En Culiacán, un marisquero murió trabajando. Su nombre era José Luis “N”, aunque para muchos era simplemente El Chapo de los Mariscos, un hombre que todos los días abría su puesto en la avenida Venustiano Carranza para ganarse la vida. Hasta que una camioneta oficial del Gobierno Federal —una Dodge Ram con los logotipos de Bienestar— lo atropelló y lo mató.
El conductor, identificado como Joel Soria, funcionario federal adscrito al Infonavit, presuntamente iba bajo los efectos del alcohol. Su frase al ser detenido —“no me di cuenta”— condensa todo el cinismo del sistema: no se dio cuenta de que conducía un vehículo público; no se dio cuenta de que asesinó a un hombre; no se dio cuenta, como tantos servidores que creen que portar un logotipo los exime de responsabilidad.
El caso no solo indigna: exhibe el rostro más impune de la burocracia mexicana. En un estado como Sinaloa, donde las cifras de homicidio, desaparición y corrupción se mezclan con la rutina, la muerte de un marisquero a manos del propio gobierno no es un accidente: es una metáfora.

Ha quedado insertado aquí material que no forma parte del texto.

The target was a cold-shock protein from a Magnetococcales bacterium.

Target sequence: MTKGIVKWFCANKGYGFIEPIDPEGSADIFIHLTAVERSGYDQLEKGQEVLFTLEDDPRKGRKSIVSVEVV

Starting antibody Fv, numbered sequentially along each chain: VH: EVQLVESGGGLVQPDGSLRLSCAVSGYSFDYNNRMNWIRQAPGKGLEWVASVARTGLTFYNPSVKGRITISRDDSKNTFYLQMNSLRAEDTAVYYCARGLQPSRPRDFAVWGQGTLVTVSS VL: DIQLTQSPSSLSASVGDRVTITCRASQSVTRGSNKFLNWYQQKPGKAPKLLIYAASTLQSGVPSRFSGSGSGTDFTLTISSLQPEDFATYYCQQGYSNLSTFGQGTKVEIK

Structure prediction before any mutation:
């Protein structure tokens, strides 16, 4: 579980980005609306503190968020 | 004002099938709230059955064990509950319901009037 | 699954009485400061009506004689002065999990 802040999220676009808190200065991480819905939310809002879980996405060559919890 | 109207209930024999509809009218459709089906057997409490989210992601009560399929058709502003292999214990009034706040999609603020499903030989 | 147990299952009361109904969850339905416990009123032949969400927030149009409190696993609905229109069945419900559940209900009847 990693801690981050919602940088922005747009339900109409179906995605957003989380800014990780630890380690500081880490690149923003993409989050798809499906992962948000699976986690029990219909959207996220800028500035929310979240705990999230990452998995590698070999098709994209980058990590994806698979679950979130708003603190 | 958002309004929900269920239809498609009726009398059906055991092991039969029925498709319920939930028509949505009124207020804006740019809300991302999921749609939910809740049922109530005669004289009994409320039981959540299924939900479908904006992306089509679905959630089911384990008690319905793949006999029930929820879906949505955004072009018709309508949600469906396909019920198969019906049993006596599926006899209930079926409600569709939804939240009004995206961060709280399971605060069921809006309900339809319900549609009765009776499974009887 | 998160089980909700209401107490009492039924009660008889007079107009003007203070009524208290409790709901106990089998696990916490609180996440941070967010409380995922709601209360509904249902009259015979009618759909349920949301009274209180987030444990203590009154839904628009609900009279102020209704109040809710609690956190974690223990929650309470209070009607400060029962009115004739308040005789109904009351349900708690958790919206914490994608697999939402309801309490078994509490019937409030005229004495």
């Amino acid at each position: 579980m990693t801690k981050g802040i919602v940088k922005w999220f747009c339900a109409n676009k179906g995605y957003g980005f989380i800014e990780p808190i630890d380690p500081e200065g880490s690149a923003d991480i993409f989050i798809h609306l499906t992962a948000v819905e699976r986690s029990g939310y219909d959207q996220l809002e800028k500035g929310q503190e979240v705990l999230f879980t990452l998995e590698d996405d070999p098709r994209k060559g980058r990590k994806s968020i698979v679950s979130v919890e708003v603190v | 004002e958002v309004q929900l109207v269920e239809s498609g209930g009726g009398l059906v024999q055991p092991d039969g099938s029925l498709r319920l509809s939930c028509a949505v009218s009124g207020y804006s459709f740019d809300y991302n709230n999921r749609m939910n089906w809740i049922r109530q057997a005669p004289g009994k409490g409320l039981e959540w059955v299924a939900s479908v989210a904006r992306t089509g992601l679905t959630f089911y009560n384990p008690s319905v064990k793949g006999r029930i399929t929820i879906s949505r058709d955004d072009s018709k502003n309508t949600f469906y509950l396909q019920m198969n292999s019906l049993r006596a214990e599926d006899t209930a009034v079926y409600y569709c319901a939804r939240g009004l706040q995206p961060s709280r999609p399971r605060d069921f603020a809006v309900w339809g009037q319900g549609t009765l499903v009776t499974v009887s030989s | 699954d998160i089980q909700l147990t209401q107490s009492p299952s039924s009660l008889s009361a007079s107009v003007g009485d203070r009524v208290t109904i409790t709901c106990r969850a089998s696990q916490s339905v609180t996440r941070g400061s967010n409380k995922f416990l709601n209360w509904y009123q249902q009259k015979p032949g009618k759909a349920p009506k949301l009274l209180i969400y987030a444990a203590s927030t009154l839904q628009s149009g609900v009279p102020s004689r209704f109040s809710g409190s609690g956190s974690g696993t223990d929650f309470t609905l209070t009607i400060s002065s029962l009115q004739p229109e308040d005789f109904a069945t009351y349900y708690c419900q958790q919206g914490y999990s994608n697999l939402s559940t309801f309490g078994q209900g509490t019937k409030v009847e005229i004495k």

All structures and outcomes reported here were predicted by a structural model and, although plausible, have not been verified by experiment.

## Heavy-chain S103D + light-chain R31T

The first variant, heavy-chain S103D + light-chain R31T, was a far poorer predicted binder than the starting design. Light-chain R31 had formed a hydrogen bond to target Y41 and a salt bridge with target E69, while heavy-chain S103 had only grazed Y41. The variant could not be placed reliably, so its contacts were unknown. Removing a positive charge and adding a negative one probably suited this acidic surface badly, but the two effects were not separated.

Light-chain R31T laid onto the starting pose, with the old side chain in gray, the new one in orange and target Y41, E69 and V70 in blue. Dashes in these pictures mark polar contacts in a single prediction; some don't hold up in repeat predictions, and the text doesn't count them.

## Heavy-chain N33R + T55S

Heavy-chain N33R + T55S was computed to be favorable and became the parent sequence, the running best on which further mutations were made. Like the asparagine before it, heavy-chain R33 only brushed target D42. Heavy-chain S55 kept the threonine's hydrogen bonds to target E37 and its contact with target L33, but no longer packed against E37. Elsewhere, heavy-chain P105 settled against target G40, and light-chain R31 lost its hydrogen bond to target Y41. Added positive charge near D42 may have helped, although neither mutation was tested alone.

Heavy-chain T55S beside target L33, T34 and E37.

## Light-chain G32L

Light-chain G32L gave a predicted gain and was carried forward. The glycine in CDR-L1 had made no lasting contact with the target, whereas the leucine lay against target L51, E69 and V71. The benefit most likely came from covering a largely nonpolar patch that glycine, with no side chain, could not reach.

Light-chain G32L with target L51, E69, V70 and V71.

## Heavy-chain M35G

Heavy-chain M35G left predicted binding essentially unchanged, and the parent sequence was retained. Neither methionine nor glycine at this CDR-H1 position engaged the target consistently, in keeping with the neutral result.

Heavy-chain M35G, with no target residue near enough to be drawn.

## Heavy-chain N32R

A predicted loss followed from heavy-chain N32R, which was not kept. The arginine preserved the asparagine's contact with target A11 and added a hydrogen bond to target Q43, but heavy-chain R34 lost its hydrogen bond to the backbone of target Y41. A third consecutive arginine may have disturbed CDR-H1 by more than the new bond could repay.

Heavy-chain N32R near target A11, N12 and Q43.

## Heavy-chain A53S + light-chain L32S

Porque mientras las autoridades repiten discursos sobre la “transformación” y la “justicia social”, las calles están tomadas por la indiferencia. Las mismas camionetas que deberían servir al pueblo atropellan —literalmente— al pueblo. Y cuando ocurre, la maquinaria del poder se mueve con lentitud, se enreda en comunicados, diluye la culpa en trámites y eufemismos.
Lo verdaderamente trágico es que ya ni sorprende. En Culiacán se ha normalizado que los que ostentan el poder maten, ya sea por acción o por omisión. La violencia se ha vuelto transversal: no distingue entre narcos ni funcionarios. Los primeros matan con armas; los segundos, con impunidad.
José Luis no fue una estadística, fue una víctima de un Estado que olvida su función más básica: proteger la vida. Murió a plena luz del día, en una avenida transitada, bajo la sombra de una camioneta que llevaba el escudo de la nación. Y eso debería bastar para estremecernos a todos.
Pero no. En lugar de indignación, hay silencio. Un silencio que encubre, que protege, que absuelve. Y es ese silencio el que sigue matando, más que cualquier vehículo o cualquier arma.
La justicia, si llega, lo hará tarde, como siempre. Pero este caso debería servir para recordar que los emblemas no otorgan inmunidad, y que los funcionarios públicos no son dueños de las calles ni de las vidas.
El pueblo no debería temerle al gobierno. Pero en México, y particularmente en Sinaloa, hasta los vehículos oficiales pueden ser letales.